EXTRACTED INFORMATION section start

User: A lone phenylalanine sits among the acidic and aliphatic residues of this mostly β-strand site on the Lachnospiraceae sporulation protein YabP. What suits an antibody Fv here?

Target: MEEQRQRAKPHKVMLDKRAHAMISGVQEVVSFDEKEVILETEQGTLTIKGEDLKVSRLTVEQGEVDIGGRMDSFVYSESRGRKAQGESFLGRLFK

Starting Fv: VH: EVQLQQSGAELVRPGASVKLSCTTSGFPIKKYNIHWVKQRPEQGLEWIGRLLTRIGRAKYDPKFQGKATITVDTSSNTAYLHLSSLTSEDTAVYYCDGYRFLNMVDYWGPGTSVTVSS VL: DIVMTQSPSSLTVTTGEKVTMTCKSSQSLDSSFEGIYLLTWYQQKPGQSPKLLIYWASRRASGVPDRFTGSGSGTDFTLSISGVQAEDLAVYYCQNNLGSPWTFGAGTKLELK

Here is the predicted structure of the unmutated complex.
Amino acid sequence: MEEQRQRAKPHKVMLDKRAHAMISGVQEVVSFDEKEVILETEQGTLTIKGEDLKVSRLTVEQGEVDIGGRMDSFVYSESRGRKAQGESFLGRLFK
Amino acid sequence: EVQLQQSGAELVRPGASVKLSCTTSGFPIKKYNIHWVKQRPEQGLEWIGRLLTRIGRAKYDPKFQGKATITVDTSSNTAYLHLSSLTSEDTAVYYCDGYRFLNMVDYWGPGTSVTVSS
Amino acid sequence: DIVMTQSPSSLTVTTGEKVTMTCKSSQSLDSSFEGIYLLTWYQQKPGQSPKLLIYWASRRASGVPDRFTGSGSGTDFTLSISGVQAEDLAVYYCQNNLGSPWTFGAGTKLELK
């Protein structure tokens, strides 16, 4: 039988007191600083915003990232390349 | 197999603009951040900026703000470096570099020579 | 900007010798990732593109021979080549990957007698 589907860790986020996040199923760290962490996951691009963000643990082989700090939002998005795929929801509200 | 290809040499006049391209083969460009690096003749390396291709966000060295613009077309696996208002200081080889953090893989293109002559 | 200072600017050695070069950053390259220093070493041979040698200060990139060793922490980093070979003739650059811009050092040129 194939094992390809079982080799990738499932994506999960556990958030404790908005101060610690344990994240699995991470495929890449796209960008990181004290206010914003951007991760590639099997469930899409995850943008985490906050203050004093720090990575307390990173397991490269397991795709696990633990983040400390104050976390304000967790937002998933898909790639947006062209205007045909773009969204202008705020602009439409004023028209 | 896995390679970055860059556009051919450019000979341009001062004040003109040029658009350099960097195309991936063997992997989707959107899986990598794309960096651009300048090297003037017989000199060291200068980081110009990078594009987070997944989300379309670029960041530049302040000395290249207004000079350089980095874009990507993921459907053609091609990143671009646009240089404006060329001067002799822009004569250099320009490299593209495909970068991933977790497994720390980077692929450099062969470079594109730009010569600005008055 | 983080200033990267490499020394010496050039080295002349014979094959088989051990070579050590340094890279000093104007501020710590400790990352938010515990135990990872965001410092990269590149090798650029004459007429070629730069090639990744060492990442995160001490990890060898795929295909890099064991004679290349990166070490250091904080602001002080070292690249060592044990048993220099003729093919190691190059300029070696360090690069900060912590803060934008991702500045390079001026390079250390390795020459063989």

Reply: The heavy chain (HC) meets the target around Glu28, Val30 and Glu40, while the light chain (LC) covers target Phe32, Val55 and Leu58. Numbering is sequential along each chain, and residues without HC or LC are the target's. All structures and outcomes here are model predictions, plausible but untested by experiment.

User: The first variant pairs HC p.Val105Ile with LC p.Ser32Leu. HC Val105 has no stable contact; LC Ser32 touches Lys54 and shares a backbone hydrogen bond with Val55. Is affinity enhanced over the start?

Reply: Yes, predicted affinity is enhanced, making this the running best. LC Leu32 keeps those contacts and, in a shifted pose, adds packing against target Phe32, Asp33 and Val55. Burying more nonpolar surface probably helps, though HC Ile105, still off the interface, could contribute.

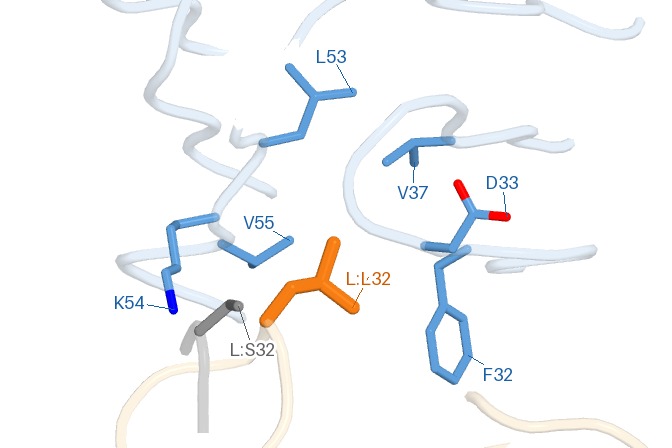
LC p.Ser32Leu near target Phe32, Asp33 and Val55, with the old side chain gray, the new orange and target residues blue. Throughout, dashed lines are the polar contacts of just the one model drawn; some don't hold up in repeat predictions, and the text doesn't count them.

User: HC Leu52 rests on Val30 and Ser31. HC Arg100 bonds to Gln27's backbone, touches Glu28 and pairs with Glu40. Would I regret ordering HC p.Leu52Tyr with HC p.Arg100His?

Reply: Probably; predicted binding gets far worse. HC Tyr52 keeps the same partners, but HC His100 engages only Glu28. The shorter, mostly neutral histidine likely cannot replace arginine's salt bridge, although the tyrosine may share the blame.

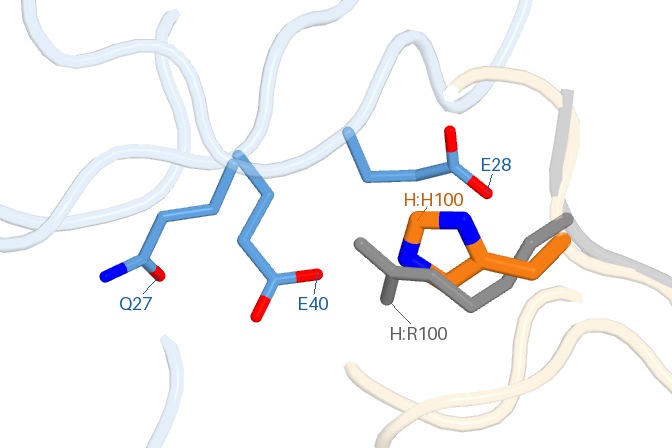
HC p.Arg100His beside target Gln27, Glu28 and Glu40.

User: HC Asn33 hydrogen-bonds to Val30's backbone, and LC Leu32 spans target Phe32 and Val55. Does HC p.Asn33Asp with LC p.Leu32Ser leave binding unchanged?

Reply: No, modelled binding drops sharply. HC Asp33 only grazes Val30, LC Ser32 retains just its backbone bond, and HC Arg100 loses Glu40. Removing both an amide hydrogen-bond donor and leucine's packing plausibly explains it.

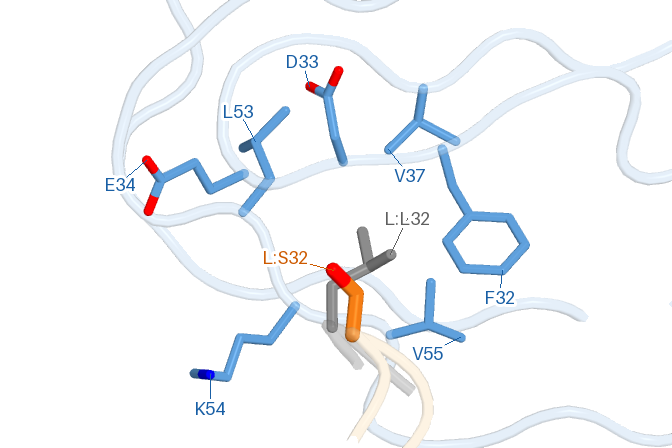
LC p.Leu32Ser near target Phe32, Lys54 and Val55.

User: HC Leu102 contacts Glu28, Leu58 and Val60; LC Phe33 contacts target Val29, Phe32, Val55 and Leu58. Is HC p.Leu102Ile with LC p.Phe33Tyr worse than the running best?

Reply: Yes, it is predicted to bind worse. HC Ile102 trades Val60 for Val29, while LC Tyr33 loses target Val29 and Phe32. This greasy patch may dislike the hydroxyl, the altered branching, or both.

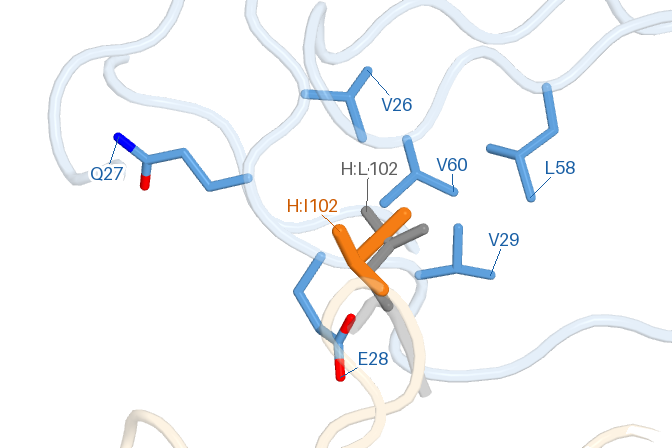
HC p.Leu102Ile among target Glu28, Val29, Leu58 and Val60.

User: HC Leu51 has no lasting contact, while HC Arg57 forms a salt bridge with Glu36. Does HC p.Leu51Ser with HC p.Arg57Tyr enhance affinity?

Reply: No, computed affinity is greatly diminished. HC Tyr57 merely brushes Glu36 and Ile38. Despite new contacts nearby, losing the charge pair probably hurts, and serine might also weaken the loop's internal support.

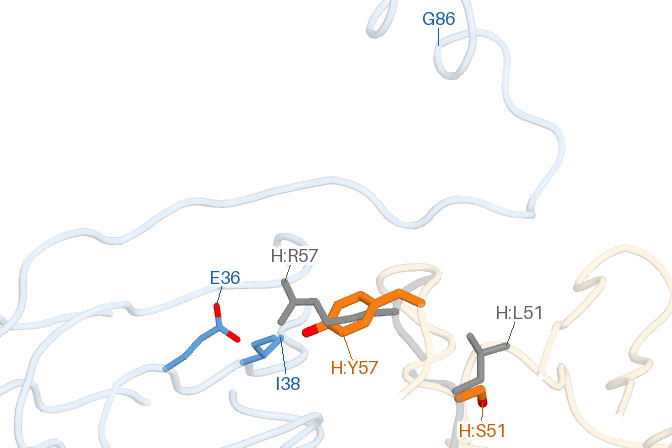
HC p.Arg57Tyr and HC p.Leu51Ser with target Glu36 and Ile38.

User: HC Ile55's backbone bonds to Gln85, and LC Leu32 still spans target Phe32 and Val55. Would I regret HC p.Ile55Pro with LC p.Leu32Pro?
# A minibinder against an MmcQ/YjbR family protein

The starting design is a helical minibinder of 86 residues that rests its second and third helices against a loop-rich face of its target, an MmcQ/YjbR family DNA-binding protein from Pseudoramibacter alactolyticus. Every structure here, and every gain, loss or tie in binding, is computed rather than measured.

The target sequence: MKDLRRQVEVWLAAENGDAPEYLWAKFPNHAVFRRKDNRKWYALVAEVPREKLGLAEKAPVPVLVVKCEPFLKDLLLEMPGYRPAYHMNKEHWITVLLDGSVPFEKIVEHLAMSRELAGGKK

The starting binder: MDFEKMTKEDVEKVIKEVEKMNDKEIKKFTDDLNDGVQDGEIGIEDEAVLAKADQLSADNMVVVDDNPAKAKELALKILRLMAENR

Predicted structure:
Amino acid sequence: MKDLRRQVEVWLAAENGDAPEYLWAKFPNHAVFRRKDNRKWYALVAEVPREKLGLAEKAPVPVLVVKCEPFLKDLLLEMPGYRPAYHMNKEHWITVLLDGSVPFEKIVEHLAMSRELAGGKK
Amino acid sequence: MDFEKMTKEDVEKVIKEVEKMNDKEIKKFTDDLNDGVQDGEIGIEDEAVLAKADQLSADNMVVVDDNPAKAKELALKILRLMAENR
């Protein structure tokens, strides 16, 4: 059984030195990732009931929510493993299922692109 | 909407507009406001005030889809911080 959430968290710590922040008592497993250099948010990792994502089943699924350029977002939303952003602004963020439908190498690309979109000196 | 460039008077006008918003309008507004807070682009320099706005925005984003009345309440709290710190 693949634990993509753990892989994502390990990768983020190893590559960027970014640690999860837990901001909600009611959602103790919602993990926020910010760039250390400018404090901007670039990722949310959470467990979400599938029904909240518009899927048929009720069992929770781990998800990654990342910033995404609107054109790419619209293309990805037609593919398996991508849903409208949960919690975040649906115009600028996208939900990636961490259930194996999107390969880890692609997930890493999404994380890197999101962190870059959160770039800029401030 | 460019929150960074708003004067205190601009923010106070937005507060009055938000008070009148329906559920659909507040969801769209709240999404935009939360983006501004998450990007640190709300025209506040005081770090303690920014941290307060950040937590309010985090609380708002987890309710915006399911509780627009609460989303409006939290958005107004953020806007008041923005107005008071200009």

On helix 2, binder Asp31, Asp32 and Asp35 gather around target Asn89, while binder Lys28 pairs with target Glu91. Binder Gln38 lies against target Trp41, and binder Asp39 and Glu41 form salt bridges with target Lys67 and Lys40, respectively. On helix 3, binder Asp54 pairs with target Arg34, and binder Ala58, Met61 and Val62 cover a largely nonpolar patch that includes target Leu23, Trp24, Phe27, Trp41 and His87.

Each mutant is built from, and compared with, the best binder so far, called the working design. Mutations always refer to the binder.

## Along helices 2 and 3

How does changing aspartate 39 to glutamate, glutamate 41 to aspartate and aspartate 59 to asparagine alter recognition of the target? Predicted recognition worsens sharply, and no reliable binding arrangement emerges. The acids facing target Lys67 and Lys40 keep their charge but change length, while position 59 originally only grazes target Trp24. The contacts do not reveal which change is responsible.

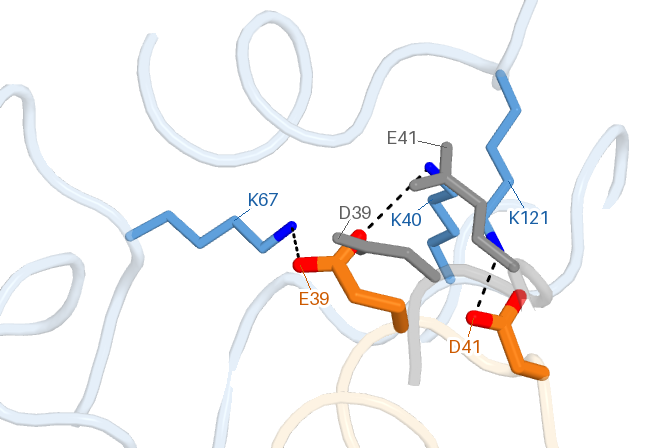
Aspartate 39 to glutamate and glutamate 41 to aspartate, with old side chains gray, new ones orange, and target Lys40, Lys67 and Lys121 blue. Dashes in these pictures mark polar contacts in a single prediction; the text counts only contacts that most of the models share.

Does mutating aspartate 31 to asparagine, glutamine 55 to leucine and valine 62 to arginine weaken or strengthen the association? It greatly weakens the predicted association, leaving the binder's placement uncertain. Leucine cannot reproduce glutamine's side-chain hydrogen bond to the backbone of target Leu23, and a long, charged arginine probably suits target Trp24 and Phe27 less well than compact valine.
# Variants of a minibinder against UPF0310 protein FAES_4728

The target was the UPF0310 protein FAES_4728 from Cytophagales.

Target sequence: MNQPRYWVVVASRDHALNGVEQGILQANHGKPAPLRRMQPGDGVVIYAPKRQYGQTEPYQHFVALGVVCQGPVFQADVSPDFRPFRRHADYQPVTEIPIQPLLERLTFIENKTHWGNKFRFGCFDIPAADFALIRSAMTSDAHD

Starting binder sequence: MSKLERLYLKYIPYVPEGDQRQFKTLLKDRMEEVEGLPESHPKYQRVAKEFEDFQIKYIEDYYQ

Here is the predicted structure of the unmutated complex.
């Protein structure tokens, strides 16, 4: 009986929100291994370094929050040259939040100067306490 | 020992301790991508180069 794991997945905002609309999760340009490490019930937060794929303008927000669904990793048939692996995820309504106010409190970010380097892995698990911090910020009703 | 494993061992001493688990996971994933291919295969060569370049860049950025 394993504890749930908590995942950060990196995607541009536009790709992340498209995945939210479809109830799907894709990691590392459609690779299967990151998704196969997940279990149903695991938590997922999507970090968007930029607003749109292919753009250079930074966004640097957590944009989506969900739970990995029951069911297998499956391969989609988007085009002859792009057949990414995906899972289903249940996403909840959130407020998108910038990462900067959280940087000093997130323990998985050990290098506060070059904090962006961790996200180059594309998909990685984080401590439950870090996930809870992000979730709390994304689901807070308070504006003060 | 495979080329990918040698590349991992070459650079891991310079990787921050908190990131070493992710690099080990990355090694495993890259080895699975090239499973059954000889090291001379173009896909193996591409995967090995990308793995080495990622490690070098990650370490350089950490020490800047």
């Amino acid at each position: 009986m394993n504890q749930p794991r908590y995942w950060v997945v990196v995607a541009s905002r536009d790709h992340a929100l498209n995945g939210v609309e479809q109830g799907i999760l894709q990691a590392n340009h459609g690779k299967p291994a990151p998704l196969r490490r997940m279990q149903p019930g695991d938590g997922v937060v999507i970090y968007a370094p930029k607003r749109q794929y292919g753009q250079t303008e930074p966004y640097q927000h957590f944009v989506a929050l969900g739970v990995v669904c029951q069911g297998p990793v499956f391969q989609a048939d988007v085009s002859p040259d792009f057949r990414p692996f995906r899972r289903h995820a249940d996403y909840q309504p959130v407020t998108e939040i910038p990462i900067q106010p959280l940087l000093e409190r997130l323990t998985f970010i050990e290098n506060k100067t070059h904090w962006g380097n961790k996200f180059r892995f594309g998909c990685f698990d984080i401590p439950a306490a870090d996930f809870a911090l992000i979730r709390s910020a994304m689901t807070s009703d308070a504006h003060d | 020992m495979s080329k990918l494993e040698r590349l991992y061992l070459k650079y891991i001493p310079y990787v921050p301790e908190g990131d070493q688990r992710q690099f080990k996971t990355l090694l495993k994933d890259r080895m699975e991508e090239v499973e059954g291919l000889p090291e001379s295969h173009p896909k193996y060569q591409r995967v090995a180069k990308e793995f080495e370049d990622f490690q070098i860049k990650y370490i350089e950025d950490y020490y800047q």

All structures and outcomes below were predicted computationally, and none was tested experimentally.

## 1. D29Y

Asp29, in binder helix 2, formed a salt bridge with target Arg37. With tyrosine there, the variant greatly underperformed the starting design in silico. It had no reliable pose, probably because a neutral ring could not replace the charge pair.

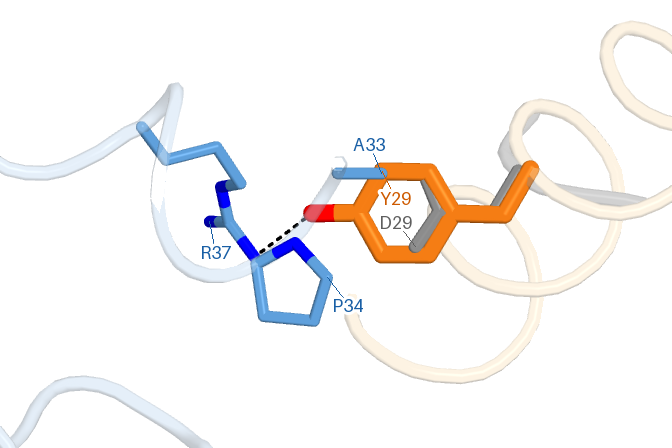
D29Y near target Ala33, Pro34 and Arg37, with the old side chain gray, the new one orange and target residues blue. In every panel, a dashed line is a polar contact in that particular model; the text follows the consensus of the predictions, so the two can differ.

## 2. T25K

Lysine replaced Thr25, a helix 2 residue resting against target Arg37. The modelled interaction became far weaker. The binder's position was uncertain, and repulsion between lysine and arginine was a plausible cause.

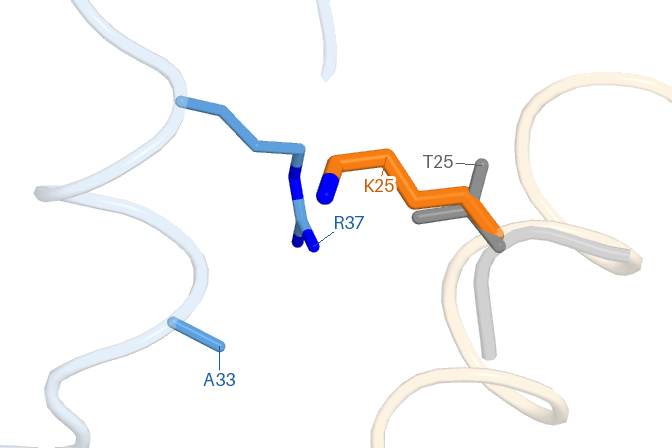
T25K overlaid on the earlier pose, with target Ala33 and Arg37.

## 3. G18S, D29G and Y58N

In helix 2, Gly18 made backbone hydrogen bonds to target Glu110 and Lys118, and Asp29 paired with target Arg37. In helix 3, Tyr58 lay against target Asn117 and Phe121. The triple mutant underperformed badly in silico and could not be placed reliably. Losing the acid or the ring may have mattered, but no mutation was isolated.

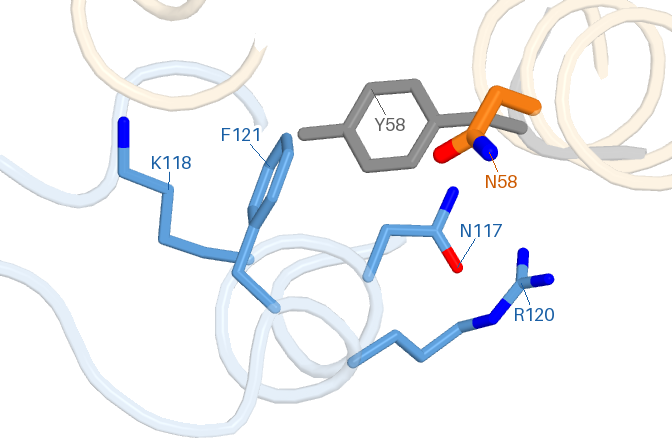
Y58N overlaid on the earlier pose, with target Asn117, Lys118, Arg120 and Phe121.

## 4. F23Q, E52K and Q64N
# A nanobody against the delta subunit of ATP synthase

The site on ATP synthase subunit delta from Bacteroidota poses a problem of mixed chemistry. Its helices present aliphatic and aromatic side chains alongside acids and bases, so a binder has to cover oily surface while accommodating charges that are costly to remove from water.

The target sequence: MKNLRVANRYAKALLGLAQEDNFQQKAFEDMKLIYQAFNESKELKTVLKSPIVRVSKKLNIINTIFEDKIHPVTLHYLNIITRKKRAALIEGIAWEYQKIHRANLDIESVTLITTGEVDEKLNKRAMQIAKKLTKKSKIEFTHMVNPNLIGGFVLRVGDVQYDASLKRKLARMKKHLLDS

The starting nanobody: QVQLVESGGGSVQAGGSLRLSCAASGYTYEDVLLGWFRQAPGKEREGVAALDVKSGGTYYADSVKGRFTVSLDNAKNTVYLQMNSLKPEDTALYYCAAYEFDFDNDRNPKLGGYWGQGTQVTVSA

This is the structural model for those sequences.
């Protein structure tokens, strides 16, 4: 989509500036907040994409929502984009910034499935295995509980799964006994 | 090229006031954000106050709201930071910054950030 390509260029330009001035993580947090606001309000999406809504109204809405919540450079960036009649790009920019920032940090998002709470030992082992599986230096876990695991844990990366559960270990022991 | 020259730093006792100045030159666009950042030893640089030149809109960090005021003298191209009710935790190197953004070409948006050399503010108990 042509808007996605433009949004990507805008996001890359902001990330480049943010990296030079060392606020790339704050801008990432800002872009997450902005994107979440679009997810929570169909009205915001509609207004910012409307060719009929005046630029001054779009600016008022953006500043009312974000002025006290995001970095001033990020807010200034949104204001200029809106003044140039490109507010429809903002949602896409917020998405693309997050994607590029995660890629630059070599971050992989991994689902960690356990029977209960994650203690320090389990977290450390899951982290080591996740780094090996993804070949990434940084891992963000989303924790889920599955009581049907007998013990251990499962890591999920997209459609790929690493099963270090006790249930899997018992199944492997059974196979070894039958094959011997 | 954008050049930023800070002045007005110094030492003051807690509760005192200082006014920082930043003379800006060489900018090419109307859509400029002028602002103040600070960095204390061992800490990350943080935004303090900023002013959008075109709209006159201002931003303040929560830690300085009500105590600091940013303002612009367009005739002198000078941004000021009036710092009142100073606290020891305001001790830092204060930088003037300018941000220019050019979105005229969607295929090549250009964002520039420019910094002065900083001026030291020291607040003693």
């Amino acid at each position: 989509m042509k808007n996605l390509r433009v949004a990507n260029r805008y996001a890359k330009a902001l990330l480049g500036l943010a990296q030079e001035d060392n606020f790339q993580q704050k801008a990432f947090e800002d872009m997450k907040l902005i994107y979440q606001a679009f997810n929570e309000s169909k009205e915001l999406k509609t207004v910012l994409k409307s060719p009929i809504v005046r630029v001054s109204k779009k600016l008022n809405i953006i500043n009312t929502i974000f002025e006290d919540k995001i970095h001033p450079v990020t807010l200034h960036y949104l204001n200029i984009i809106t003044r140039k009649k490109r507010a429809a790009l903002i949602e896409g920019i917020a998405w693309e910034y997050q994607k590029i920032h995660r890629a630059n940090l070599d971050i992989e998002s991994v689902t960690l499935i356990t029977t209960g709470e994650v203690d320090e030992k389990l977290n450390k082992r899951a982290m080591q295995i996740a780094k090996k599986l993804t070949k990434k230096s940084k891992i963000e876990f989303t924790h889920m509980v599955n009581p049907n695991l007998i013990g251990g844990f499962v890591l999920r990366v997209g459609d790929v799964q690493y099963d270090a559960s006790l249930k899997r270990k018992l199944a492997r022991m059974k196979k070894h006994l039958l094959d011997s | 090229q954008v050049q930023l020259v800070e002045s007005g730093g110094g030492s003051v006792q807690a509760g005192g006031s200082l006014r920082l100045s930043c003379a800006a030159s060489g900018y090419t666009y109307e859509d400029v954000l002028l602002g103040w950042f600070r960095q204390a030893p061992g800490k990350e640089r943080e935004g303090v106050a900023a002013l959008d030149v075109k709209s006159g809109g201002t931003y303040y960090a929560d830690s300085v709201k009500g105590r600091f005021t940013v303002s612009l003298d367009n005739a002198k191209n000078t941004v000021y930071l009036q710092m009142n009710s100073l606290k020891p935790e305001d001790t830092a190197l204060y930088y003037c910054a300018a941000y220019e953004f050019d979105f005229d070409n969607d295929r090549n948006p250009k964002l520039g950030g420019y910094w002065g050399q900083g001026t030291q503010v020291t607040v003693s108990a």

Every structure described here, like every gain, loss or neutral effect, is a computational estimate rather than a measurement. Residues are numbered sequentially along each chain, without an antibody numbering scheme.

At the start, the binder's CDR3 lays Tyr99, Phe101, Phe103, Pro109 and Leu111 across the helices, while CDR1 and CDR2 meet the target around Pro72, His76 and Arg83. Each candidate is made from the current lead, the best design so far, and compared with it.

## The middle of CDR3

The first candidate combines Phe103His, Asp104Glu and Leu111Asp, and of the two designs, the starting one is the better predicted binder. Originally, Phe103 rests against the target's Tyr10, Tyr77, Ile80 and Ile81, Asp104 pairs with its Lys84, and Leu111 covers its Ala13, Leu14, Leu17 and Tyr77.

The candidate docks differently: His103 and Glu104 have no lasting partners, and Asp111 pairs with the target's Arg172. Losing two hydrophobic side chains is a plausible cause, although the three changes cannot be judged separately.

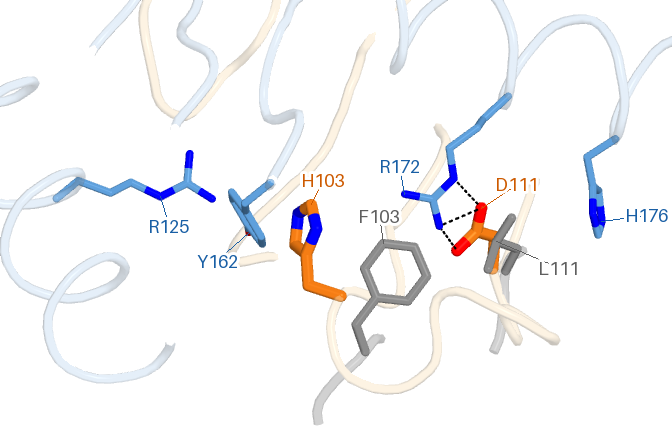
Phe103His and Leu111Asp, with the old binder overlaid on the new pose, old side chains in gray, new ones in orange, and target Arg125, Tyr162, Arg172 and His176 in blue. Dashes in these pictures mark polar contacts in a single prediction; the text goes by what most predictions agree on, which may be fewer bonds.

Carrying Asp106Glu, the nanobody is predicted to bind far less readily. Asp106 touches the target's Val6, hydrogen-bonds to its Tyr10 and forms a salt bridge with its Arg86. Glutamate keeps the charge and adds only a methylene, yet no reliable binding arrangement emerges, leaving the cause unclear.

EXTRACTED INFORMATION section end

WHAT TO WORK ON: Could you transcribe exactly the entries above, but only the lines from the one with "Reply: Yes, it" through the one with "User: HC Ile55's", and without pictures?

ANSWER TO THE PROBLEM:
Reply: Yes, it is predicted to bind worse. HC Ile102 trades Val60 for Val29, while LC Tyr33 loses target Val29 and Phe32. This greasy patch may dislike the hydroxyl, the altered branching, or both.

HC p.Leu102Ile among target Glu28, Val29, Leu58 and Val60.

User: HC Leu51 has no lasting contact, while HC Arg57 forms a salt bridge with Glu36. Does HC p.Leu51Ser with HC p.Arg57Tyr enhance affinity?

Reply: No, computed affinity is greatly diminished. HC Tyr57 merely brushes Glu36 and Ile38. Despite new contacts nearby, losing the charge pair probably hurts, and serine might also weaken the loop's internal support.

HC p.Arg57Tyr and HC p.Leu51Ser with target Glu36 and Ile38.

User: HC Ile55's backbone bonds to Gln85, and LC Leu32 still spans target Phe32 and Val55. Would I regret HC p.Ile55Pro with LC p.Leu32Pro?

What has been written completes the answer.